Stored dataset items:
<<<<

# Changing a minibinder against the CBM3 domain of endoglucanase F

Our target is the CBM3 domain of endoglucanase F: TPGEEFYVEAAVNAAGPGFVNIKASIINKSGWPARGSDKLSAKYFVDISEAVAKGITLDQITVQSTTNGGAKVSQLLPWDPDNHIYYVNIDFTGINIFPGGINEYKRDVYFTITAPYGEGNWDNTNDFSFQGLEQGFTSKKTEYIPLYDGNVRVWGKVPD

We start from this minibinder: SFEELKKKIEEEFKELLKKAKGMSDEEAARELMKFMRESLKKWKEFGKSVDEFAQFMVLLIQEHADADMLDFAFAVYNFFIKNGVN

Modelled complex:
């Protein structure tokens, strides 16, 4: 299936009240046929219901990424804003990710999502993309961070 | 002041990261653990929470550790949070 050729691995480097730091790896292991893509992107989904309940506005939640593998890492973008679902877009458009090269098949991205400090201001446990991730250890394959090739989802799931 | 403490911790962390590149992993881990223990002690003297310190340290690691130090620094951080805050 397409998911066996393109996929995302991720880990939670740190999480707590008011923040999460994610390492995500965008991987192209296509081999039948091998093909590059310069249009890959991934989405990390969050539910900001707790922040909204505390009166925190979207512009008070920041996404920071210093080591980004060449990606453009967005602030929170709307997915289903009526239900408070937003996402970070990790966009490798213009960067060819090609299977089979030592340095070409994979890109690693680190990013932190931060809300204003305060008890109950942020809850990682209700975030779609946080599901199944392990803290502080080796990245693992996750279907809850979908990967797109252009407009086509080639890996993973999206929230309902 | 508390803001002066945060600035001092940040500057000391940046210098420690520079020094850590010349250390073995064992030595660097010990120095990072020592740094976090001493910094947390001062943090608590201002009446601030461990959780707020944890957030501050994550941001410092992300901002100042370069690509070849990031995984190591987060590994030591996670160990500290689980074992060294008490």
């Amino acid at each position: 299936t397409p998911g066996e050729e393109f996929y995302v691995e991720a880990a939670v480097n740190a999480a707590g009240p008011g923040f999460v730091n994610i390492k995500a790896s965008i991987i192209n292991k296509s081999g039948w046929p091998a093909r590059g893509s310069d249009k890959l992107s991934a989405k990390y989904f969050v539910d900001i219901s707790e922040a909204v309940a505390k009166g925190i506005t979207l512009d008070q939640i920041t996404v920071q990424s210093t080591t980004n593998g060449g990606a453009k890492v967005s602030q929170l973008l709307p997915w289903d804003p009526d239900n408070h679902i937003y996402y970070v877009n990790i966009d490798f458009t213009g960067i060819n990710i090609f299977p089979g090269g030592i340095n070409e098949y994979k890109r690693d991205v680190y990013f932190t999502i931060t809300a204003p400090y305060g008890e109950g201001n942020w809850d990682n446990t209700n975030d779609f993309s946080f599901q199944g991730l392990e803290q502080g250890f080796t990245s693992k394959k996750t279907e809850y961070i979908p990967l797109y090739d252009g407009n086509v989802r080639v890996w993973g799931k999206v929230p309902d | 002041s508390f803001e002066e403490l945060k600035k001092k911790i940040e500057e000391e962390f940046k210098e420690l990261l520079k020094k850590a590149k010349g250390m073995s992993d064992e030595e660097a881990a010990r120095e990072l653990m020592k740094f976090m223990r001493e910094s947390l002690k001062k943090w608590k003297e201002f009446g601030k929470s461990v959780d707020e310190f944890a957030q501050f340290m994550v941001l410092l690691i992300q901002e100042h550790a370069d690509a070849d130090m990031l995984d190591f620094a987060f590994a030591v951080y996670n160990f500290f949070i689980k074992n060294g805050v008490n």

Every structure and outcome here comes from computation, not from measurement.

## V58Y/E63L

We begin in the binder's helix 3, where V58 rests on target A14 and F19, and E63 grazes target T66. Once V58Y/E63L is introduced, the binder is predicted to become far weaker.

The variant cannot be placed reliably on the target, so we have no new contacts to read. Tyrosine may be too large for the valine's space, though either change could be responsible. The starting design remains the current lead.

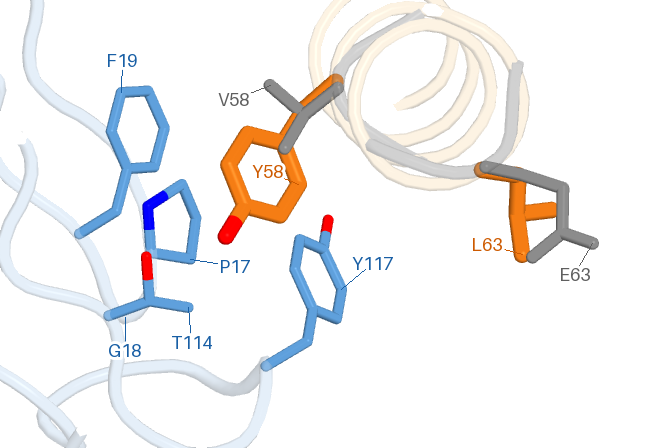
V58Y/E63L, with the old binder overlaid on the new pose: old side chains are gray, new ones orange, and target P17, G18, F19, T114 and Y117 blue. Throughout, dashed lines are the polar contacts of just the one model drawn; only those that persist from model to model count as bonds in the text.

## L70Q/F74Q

>>>>

#### Task statement:
The images are to be left out while the entries are written out exactly.

#### Your response:
# Changing a minibinder against the CBM3 domain of endoglucanase F

Our target is the CBM3 domain of endoglucanase F: TPGEEFYVEAAVNAAGPGFVNIKASIINKSGWPARGSDKLSAKYFVDISEAVAKGITLDQITVQSTTNGGAKVSQLLPWDPDNHIYYVNIDFTGINIFPGGINEYKRDVYFTITAPYGEGNWDNTNDFSFQGLEQGFTSKKTEYIPLYDGNVRVWGKVPD

We start from this minibinder: SFEELKKKIEEEFKELLKKAKGMSDEEAARELMKFMRESLKKWKEFGKSVDEFAQFMVLLIQEHADADMLDFAFAVYNFFIKNGVN

Modelled complex:
């Protein structure tokens, strides 16, 4: 299936009240046929219901990424804003990710999502993309961070 | 002041990261653990929470550790949070 050729691995480097730091790896292991893509992107989904309940506005939640593998890492973008679902877009458009090269098949991205400090201001446990991730250890394959090739989802799931 | 403490911790962390590149992993881990223990002690003297310190340290690691130090620094951080805050 397409998911066996393109996929995302991720880990939670740190999480707590008011923040999460994610390492995500965008991987192209296509081999039948091998093909590059310069249009890959991934989405990390969050539910900001707790922040909204505390009166925190979207512009008070920041996404920071210093080591980004060449990606453009967005602030929170709307997915289903009526239900408070937003996402970070990790966009490798213009960067060819090609299977089979030592340095070409994979890109690693680190990013932190931060809300204003305060008890109950942020809850990682209700975030779609946080599901199944392990803290502080080796990245693992996750279907809850979908990967797109252009407009086509080639890996993973999206929230309902 | 508390803001002066945060600035001092940040500057000391940046210098420690520079020094850590010349250390073995064992030595660097010990120095990072020592740094976090001493910094947390001062943090608590201002009446601030461990959780707020944890957030501050994550941001410092992300901002100042370069690509070849990031995984190591987060590994030591996670160990500290689980074992060294008490």
């Amino acid at each position: 299936t397409p998911g066996e050729e393109f996929y995302v691995e991720a880990a939670v480097n740190a999480a707590g009240p008011g923040f999460v730091n994610i390492k995500a790896s965008i991987i192209n292991k296509s081999g039948w046929p091998a093909r590059g893509s310069d249009k890959l992107s991934a989405k990390y989904f969050v539910d900001i219901s707790e922040a909204v309940a505390k009166g925190i506005t979207l512009d008070q939640i920041t996404v920071q990424s210093t080591t980004n593998g060449g990606a453009k890492v967005s602030q929170l973008l709307p997915w289903d804003p009526d239900n408070h679902i937003y996402y970070v877009n990790i966009d490798f458009t213009g960067i060819n990710i090609f299977p089979g090269g030592i340095n070409e098949y994979k890109r690693d991205v680190y990013f932190t999502i931060t809300a204003p400090y305060g008890e109950g201001n942020w809850d990682n446990t209700n975030d779609f993309s946080f599901q199944g991730l392990e803290q502080g250890f080796t990245s693992k394959k996750t279907e809850y961070i979908p990967l797109y090739d252009g407009n086509v989802r080639v890996w993973g799931k999206v929230p309902d | 002041s508390f803001e002066e403490l945060k600035k001092k911790i940040e500057e000391e962390f940046k210098e420690l990261l520079k020094k850590a590149k010349g250390m073995s992993d064992e030595e660097a881990a010990r120095e990072l653990m020592k740094f976090m223990r001493e910094s947390l002690k001062k943090w608590k003297e201002f009446g601030k929470s461990v959780d707020e310190f944890a957030q501050f340290m994550v941001l410092l690691i992300q901002e100042h550790a370069d690509a070849d130090m990031l995984d190591f620094a987060f590994a030591v951080y996670n160990f500290f949070i689980k074992n060294g805050v008490n």

Every structure and outcome here comes from computation, not from measurement.

## V58Y/E63L

We begin in the binder's helix 3, where V58 rests on target A14 and F19, and E63 grazes target T66. Once V58Y/E63L is introduced, the binder is predicted to become far weaker.

The variant cannot be placed reliably on the target, so we have no new contacts to read. Tyrosine may be too large for the valine's space, though either change could be responsible. The starting design remains the current lead.

V58Y/E63L, with the old binder overlaid on the new pose: old side chains are gray, new ones orange, and target P17, G18, F19, T114 and Y117 blue. Throughout, dashed lines are the polar contacts of just the one model drawn; only those that persist from model to model count as bonds in the text.

## L70Q/F74Q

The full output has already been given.